Piloted vs autonomous, long vs short hop
Air-taxi makers are not building the same vehicle. Joby and Archer bet on piloted, ~100-mile aircraft; EHang and Volocopter fly shorter, often autonomous hops. The range spec reveals the strategy.
It is tempting to lump all eVTOLs together, but the leaders are pursuing genuinely different products, and the clearest tell is design range. Joby and Archer build piloted aircraft with roughly 100 miles (about 160 km) of range, aimed at airport-to-city and inter-city trips with a human pilot in command — a model that fits existing aviation regulation more naturally. EHang and Volocopter take the opposite tack: shorter-range vehicles, often autonomous with no onboard pilot, designed for short urban hops and tourism routes.
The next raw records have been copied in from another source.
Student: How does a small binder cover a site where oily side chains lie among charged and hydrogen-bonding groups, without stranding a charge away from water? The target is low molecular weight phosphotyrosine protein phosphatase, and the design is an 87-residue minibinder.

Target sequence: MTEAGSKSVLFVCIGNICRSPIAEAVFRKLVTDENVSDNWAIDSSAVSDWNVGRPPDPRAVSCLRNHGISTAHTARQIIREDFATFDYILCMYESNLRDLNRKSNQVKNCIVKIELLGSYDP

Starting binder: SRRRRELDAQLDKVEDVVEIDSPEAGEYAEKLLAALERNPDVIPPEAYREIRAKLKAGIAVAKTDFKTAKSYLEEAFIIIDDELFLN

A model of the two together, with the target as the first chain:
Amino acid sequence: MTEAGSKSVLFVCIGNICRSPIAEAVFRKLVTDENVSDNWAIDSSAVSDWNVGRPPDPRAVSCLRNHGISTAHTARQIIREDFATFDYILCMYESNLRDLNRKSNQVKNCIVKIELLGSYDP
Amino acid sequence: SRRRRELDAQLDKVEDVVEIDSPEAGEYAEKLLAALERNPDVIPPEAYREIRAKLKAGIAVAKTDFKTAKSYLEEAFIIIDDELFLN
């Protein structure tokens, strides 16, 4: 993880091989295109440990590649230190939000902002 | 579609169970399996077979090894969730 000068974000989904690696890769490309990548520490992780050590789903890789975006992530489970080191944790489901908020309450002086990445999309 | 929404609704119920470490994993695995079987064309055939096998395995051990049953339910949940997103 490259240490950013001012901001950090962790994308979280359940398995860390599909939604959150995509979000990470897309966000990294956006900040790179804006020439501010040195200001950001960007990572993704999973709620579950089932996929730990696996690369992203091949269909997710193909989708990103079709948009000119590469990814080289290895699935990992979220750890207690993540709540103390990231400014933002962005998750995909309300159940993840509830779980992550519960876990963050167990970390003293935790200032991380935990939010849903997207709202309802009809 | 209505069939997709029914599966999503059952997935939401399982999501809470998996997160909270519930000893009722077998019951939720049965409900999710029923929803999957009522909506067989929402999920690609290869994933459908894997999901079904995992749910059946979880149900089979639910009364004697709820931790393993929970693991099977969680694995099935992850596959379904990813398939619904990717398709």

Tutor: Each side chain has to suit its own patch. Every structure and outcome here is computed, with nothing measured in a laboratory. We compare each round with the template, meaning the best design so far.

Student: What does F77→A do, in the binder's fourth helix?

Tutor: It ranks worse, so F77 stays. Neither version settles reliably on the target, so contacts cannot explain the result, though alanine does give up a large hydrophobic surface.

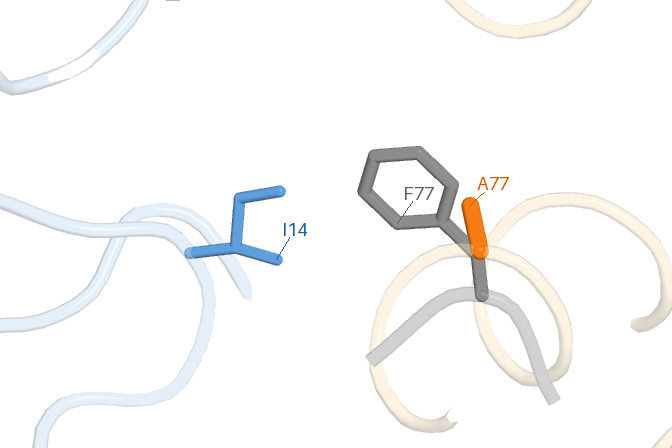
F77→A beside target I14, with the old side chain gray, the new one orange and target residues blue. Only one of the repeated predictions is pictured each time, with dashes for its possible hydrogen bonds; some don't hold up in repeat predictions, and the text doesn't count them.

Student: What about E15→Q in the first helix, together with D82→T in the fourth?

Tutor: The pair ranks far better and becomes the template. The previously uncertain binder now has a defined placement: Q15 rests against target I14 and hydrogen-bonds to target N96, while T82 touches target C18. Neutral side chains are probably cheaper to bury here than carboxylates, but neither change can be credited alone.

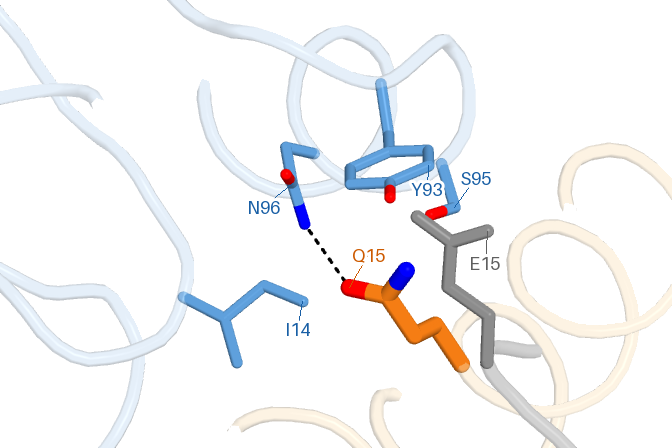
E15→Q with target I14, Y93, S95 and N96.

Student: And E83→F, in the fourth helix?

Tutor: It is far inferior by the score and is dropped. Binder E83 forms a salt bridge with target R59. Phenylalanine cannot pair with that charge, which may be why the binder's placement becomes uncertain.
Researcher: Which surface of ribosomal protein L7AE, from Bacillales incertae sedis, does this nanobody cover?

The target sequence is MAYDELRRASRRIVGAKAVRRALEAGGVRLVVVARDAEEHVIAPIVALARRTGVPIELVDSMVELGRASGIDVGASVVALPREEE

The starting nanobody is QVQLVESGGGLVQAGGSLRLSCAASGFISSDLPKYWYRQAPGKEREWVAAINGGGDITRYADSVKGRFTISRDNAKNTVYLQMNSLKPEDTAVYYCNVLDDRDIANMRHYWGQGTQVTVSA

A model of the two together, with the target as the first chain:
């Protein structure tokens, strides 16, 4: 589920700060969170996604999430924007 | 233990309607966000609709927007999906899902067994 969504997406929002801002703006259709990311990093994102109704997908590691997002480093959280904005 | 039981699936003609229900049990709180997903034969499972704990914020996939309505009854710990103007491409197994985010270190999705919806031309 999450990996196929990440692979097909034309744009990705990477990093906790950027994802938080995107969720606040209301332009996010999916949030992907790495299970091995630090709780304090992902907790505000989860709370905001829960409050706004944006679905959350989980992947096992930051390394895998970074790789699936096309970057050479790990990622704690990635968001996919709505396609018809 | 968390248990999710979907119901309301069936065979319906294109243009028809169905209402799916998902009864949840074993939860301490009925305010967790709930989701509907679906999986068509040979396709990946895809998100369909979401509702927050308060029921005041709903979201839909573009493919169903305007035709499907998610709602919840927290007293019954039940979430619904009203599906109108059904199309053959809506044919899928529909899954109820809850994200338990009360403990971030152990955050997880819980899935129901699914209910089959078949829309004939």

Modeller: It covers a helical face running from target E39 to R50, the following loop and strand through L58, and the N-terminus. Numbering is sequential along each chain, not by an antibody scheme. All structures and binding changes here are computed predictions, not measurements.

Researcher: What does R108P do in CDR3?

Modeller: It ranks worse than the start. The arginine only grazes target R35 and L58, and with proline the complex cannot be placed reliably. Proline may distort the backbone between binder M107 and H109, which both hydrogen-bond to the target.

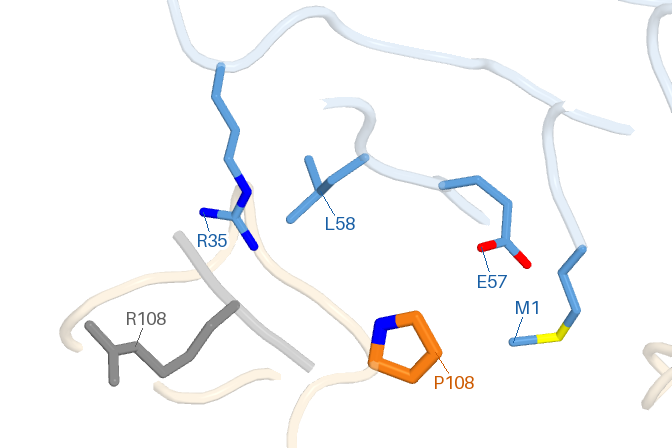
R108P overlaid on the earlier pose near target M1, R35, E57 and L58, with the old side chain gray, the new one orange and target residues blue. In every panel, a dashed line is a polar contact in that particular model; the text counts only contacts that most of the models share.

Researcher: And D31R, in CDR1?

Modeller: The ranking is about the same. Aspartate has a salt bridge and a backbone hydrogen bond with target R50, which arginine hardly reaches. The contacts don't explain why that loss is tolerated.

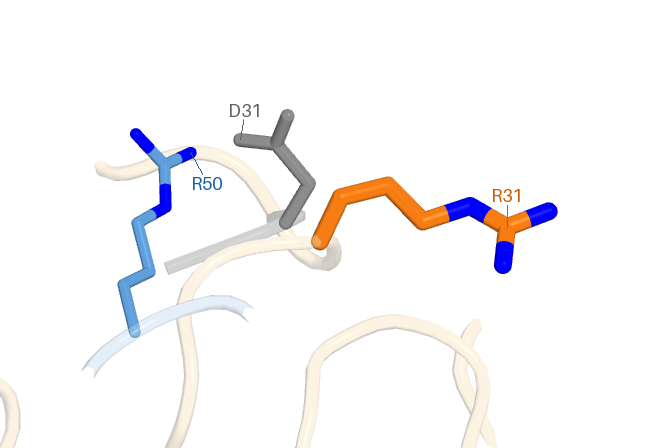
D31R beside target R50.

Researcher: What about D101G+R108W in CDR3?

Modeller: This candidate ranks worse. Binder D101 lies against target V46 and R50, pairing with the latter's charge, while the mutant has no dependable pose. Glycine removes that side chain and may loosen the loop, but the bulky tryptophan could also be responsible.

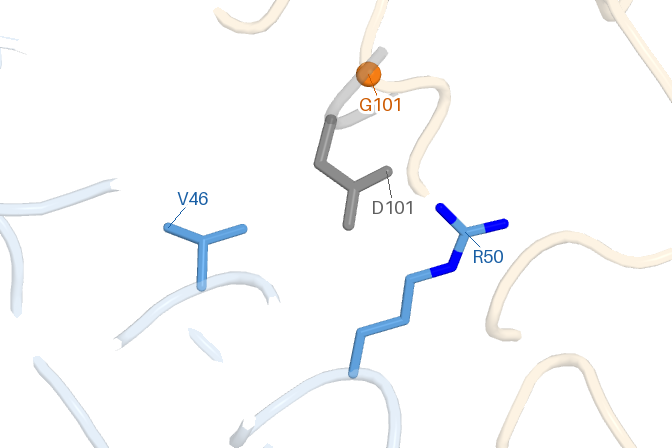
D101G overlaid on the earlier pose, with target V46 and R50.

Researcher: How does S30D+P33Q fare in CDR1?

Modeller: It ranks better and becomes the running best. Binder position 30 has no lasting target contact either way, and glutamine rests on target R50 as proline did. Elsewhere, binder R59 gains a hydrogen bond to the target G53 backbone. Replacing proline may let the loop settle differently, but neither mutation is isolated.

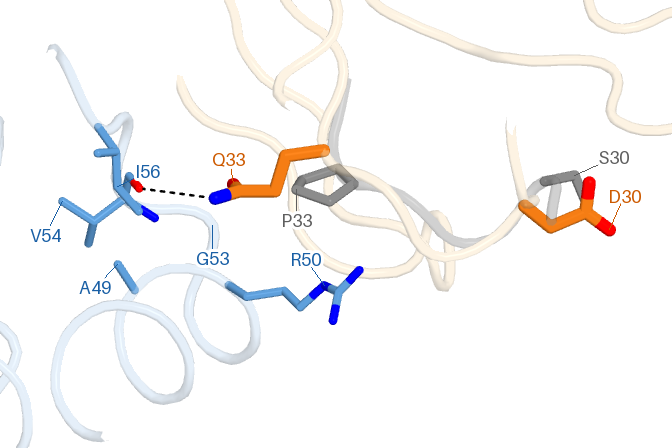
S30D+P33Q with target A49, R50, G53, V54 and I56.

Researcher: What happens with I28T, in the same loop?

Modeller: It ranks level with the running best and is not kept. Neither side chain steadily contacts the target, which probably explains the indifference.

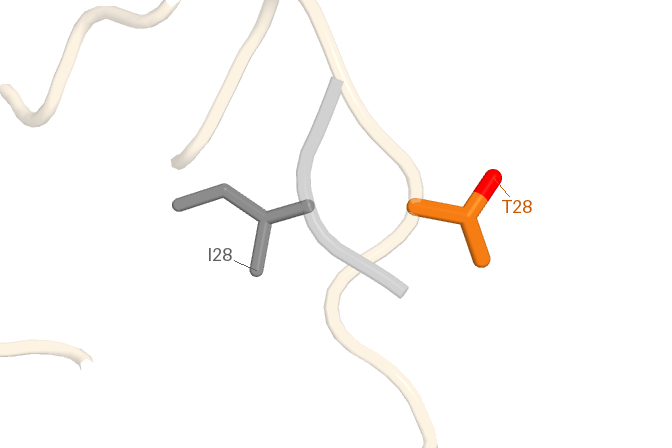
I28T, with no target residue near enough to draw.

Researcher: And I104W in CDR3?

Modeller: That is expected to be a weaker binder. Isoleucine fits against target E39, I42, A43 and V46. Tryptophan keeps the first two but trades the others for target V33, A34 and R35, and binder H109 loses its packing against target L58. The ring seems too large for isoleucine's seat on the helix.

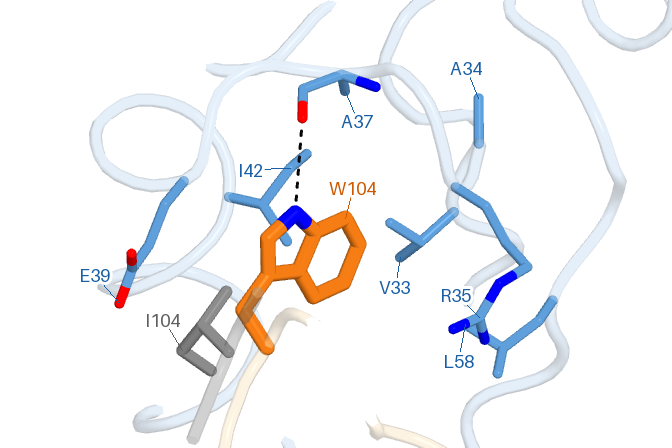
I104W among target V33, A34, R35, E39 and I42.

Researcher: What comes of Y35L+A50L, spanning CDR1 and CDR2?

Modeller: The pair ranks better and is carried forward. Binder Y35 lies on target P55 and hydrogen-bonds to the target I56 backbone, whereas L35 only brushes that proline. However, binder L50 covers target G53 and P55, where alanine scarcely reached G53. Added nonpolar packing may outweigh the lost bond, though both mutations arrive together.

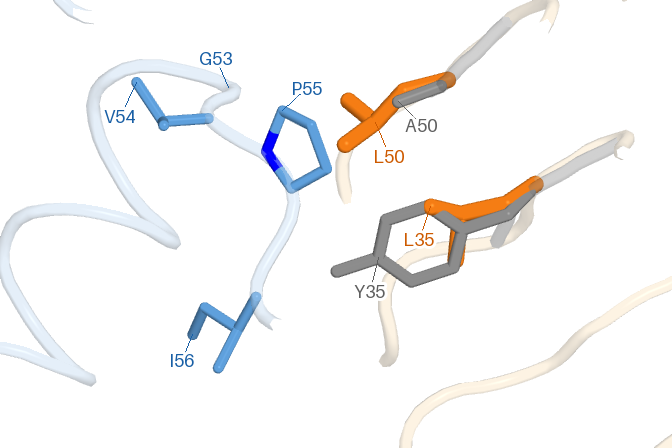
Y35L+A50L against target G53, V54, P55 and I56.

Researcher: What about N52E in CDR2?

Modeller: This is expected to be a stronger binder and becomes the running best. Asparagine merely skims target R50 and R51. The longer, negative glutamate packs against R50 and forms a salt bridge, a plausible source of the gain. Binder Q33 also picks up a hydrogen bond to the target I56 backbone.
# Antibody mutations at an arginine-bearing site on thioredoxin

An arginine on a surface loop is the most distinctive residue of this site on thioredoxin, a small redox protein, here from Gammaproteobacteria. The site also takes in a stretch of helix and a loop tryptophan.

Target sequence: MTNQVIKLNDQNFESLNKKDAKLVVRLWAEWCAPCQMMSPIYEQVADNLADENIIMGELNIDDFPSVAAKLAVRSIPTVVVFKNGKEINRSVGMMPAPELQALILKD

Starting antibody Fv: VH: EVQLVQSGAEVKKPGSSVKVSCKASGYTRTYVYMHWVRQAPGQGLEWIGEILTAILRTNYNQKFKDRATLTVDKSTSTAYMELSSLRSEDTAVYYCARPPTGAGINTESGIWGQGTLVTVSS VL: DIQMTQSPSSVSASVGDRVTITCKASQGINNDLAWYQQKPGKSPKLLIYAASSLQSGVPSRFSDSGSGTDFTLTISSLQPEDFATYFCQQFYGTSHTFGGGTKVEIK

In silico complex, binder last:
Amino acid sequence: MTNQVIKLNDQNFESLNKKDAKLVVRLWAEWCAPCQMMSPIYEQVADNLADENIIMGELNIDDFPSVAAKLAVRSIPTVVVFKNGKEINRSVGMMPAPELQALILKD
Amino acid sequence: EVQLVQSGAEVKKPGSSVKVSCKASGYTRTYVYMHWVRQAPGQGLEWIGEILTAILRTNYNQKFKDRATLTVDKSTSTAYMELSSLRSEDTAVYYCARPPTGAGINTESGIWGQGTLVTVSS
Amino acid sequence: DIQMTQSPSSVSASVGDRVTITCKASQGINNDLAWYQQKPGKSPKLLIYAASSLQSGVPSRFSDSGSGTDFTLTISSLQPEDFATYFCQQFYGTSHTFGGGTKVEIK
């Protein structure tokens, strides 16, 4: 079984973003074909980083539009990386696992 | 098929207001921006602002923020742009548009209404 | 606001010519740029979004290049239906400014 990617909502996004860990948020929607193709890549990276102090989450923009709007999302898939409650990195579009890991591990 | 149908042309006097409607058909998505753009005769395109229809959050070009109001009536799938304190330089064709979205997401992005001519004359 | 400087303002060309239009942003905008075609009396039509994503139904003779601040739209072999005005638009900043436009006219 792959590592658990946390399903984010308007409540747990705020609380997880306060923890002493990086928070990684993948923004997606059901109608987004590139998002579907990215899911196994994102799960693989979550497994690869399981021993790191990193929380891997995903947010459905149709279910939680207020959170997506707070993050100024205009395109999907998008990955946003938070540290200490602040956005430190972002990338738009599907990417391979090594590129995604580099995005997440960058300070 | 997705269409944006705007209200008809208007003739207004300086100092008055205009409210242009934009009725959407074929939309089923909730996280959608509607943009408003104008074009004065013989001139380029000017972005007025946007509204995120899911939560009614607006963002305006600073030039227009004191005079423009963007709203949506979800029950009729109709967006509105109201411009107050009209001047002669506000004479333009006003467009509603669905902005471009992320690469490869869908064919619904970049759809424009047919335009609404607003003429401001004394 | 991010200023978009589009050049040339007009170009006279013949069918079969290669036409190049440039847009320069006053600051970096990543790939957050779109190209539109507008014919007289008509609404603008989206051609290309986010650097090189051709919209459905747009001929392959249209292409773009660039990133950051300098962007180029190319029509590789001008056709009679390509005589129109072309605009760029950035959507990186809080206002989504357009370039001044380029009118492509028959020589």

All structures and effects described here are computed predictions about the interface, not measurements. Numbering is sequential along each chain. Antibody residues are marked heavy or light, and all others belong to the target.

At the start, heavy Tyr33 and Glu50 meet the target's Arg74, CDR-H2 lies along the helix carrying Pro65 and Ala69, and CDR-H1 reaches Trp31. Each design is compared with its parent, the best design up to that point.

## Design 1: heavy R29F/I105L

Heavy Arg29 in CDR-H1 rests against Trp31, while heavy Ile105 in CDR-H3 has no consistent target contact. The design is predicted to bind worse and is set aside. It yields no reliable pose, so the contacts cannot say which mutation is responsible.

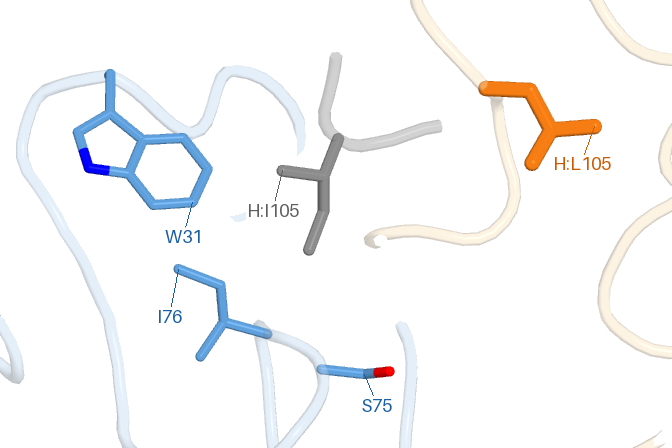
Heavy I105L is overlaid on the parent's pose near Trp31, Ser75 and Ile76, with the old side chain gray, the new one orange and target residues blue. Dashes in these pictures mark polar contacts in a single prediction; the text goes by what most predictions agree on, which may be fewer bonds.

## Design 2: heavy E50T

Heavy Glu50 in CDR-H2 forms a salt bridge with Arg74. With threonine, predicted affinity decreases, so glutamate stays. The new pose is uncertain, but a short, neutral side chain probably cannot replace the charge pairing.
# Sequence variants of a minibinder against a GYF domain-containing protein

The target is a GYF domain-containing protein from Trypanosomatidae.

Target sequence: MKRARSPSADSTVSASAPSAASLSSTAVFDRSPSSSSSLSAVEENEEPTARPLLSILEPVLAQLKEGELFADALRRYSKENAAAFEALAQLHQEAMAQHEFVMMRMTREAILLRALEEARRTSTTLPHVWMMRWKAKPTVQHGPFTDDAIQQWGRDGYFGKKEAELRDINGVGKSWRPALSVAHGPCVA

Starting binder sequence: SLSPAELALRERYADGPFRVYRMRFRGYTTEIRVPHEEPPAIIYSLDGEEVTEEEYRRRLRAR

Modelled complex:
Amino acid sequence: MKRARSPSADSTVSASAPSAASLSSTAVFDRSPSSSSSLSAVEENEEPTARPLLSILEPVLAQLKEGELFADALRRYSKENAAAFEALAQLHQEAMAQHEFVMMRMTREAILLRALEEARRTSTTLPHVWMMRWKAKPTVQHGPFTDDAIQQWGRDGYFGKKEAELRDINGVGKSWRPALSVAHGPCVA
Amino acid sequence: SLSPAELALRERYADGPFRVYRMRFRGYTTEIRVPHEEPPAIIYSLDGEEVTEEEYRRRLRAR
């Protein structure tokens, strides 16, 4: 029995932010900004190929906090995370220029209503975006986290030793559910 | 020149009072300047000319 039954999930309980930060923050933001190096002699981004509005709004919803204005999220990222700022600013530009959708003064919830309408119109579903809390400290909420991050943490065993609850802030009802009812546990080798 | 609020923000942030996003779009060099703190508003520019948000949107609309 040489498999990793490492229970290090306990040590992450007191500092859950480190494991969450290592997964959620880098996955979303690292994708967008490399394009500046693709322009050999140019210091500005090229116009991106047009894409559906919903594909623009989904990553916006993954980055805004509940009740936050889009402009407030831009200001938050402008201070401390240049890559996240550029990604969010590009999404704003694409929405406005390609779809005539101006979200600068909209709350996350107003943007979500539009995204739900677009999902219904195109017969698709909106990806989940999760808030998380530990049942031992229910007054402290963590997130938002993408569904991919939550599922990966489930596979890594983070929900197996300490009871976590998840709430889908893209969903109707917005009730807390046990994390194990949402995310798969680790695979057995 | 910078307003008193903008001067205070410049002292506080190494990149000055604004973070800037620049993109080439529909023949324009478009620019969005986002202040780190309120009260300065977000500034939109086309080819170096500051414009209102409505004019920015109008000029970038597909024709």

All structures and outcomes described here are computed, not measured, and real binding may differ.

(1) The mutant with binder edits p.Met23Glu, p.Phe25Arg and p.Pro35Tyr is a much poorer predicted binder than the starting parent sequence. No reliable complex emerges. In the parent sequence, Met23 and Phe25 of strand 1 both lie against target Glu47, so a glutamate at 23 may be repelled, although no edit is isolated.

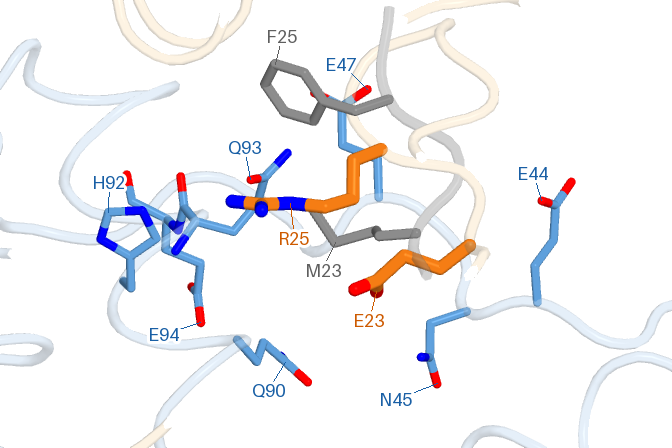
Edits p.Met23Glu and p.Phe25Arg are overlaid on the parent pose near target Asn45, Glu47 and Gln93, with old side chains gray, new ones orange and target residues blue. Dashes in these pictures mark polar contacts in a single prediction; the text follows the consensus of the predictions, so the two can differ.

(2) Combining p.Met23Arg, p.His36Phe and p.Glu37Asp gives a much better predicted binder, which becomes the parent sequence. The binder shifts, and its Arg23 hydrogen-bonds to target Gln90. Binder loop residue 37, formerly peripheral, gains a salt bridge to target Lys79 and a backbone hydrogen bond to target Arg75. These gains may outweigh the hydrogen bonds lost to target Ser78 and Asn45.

The tradeoffs run deep. Longer range and a pilot make certification more conventional and the missions more useful, but add weight, cost and a crew. Autonomy and short hops promise lower operating cost and simpler vehicles, but lean on harder-to-certify self-flying software and a narrower set of routes.
Neither is obviously right, which is why the tracker shows design range alongside certification rather than crowning a single leader. The number is not a quality score — a 30 km autonomous shuttle and a 160 km piloted taxi are answering different questions — but it makes each company's bet legible, so you can judge progress against the strategy it actually chose.